[WHAT YOU ARE ASKED TO DO]
Check every line of the entries below for the word "underperforms", and copy the ones that have it.

-- Opening Marker --

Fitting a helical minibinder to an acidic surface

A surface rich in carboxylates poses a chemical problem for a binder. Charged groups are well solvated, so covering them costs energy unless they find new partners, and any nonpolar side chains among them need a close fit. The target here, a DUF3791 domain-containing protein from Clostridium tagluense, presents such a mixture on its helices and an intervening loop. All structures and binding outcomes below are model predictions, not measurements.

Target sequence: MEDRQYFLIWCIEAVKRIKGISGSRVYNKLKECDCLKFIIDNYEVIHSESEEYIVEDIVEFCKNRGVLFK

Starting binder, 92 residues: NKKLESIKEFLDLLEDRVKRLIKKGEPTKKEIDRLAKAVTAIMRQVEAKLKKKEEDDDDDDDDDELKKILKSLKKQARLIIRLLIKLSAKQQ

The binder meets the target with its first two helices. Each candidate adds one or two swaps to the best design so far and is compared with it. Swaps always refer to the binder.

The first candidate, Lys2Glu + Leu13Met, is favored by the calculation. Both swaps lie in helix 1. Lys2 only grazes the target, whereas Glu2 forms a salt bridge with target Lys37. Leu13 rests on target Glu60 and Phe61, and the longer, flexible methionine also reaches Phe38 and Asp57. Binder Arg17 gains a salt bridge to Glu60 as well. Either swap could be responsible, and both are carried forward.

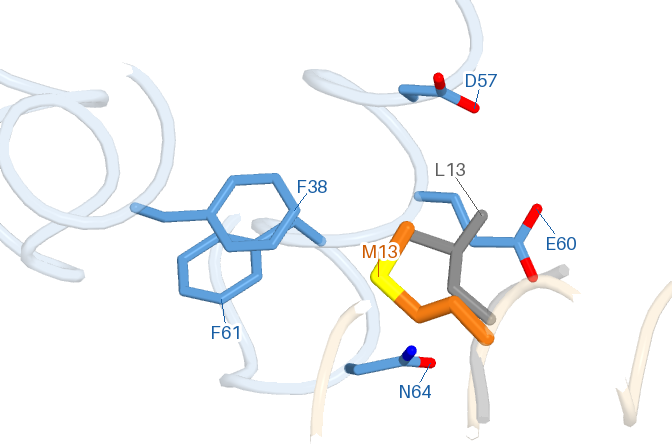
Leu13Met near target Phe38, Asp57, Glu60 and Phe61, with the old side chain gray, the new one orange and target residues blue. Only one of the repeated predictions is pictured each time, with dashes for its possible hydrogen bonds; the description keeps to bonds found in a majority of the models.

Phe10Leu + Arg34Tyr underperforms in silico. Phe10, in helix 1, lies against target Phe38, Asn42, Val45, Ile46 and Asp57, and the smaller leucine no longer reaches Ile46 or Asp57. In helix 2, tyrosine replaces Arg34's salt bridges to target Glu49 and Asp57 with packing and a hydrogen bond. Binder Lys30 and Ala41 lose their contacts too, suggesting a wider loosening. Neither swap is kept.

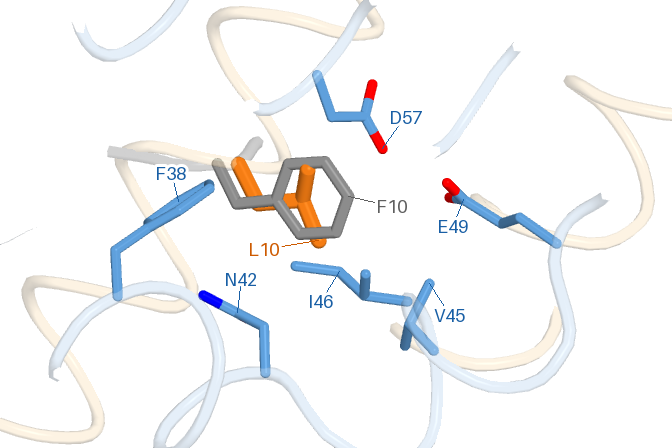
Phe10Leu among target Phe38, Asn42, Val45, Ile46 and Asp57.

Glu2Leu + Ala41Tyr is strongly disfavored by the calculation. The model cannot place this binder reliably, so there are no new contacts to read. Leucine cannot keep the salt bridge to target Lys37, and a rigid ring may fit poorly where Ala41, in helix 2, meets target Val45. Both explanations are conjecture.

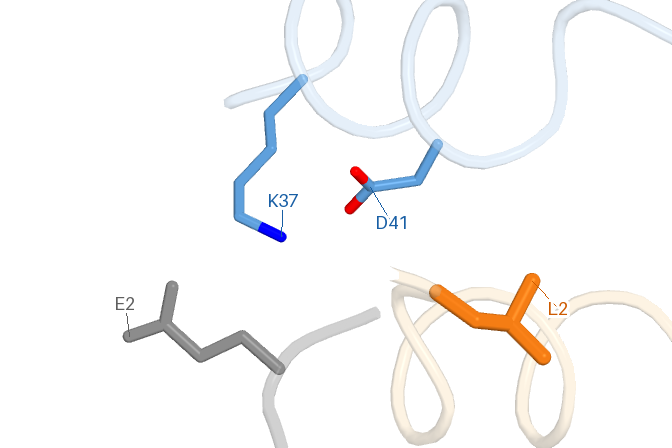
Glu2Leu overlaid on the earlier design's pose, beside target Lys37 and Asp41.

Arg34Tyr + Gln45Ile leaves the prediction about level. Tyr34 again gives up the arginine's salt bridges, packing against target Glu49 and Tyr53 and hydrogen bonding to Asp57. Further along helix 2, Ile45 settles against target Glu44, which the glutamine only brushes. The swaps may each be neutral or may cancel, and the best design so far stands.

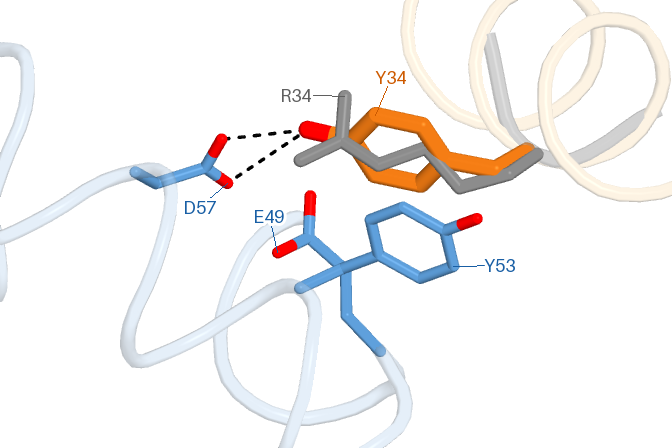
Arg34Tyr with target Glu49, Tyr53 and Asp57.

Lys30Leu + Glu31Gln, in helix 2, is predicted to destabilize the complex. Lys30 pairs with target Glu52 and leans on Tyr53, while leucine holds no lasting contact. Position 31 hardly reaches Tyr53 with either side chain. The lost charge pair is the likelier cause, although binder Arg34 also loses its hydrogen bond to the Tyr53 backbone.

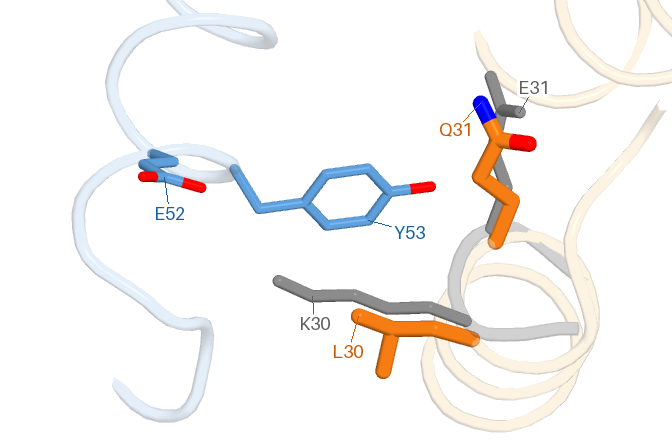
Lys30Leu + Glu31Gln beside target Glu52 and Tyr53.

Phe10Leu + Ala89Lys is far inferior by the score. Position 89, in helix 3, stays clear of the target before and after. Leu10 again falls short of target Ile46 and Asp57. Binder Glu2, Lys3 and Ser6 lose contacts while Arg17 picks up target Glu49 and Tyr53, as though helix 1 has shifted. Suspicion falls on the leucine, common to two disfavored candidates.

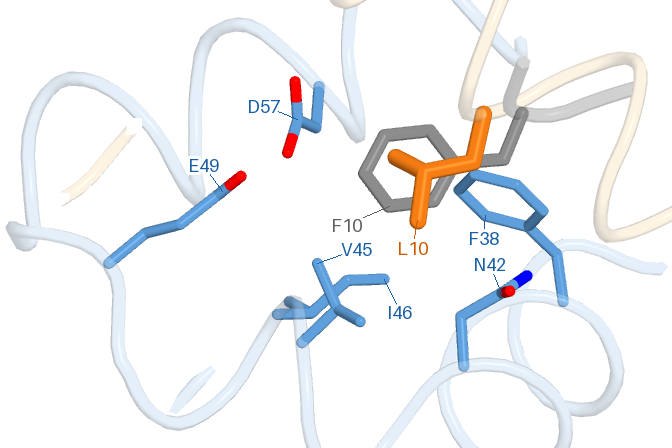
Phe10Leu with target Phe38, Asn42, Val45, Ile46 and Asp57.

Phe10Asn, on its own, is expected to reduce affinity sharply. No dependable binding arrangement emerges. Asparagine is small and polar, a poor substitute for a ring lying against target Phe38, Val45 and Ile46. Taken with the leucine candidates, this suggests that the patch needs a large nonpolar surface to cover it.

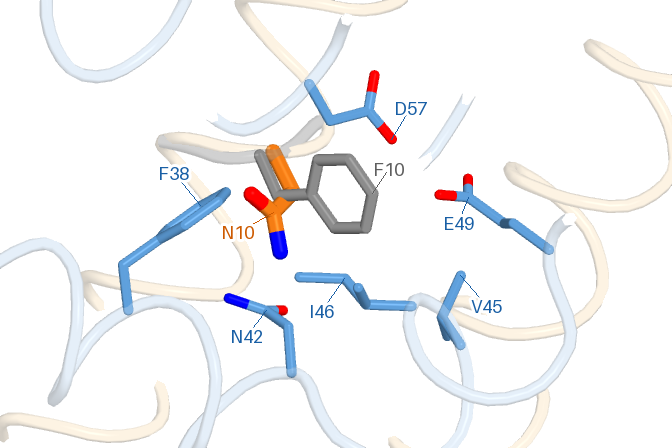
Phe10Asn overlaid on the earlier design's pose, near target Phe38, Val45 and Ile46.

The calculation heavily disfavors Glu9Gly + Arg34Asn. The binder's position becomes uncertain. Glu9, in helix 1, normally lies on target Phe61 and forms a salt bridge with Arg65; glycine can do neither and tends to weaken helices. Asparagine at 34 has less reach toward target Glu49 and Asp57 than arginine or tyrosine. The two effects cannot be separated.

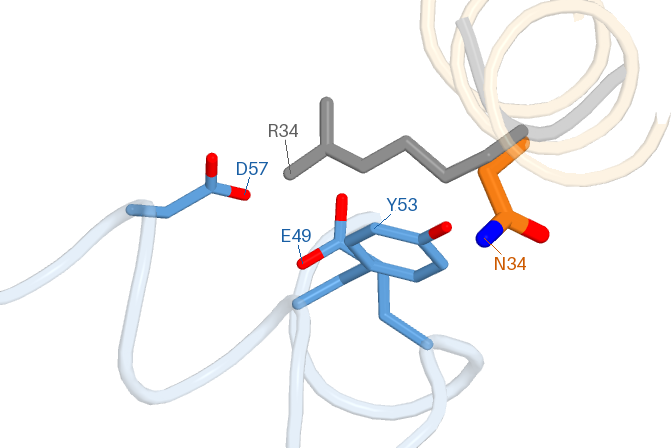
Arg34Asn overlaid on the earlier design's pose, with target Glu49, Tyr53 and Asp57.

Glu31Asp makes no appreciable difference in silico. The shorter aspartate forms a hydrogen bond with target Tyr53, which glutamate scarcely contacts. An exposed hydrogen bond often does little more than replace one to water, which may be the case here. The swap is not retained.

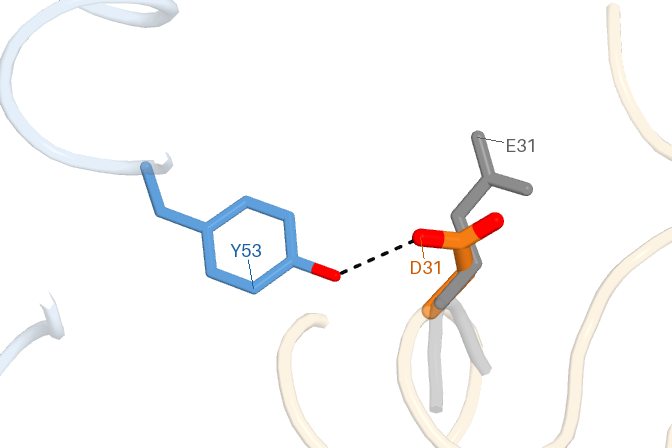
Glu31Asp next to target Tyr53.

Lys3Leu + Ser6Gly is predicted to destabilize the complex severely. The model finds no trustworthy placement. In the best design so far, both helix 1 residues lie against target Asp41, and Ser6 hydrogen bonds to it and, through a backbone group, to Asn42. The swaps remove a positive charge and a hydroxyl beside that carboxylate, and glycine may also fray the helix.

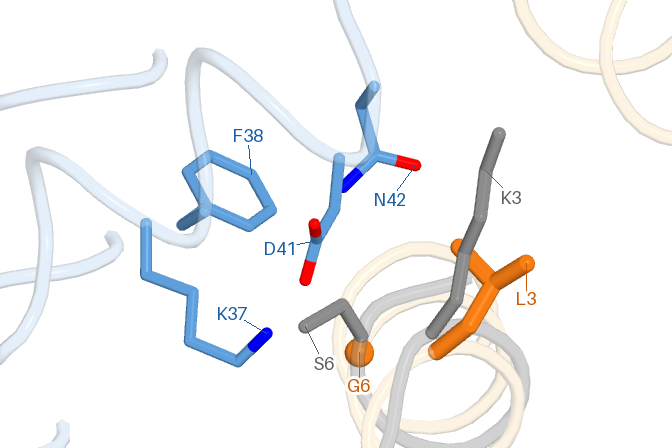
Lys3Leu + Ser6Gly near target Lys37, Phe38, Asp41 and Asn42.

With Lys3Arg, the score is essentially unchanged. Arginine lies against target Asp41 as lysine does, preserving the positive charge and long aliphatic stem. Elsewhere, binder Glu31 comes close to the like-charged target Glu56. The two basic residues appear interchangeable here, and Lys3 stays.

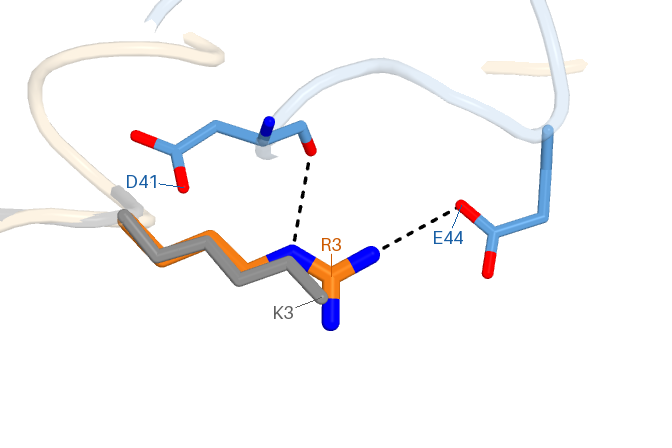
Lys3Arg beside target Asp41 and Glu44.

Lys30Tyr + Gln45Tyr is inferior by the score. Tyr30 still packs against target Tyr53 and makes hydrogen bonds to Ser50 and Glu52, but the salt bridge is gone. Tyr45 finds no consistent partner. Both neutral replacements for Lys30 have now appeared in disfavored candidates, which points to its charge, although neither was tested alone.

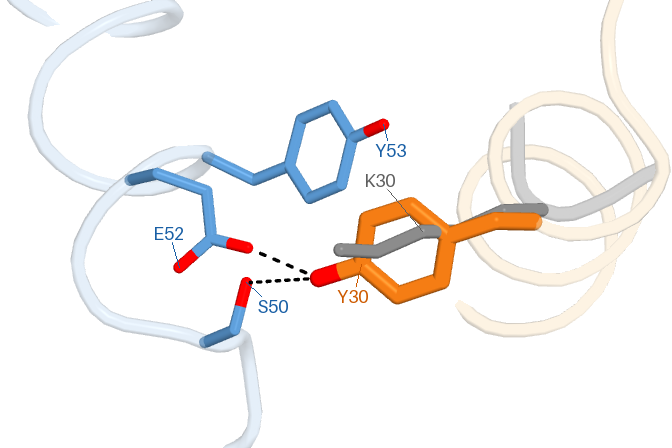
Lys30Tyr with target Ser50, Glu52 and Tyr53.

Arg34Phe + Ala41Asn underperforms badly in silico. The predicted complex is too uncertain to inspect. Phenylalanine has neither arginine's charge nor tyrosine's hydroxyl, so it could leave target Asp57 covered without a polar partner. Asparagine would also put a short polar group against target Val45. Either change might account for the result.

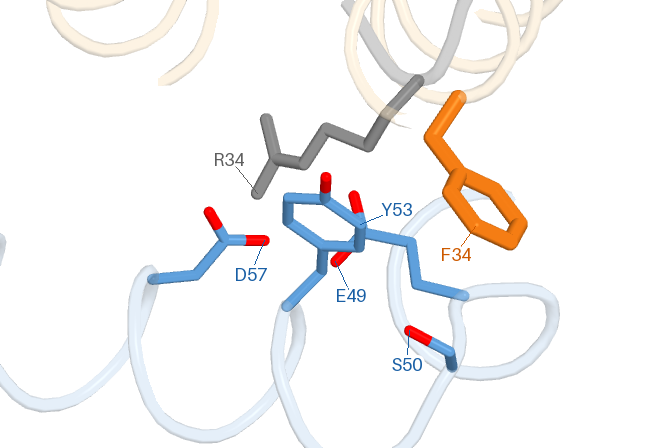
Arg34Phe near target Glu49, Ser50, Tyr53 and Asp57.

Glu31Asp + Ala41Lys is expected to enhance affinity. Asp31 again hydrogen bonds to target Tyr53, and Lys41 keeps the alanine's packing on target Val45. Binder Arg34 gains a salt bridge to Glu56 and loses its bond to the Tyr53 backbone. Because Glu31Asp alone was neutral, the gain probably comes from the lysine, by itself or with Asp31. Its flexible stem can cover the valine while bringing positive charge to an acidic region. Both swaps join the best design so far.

-- Closing Marker --

[WRITTEN ANSWER]
Phe10Leu + Arg34Tyr underperforms in silico. Phe10, in helix 1, lies against target Phe38, Asn42, Val45, Ile46 and Asp57, and the smaller leucine no longer reaches Ile46 or Asp57. In helix 2, tyrosine replaces Arg34's salt bridges to target Glu49 and Asp57 with packing and a hydrogen bond. Binder Lys30 and Ala41 lose their contacts too, suggesting a wider loosening. Neither swap is kept.
Arg34Phe + Ala41Asn underperforms badly in silico. The predicted complex is too uncertain to inspect. Phenylalanine has neither arginine's charge nor tyrosine's hydroxyl, so it could leave target Asp57 covered without a polar partner. Asparagine would also put a short polar group against target Val45. Either change might account for the result.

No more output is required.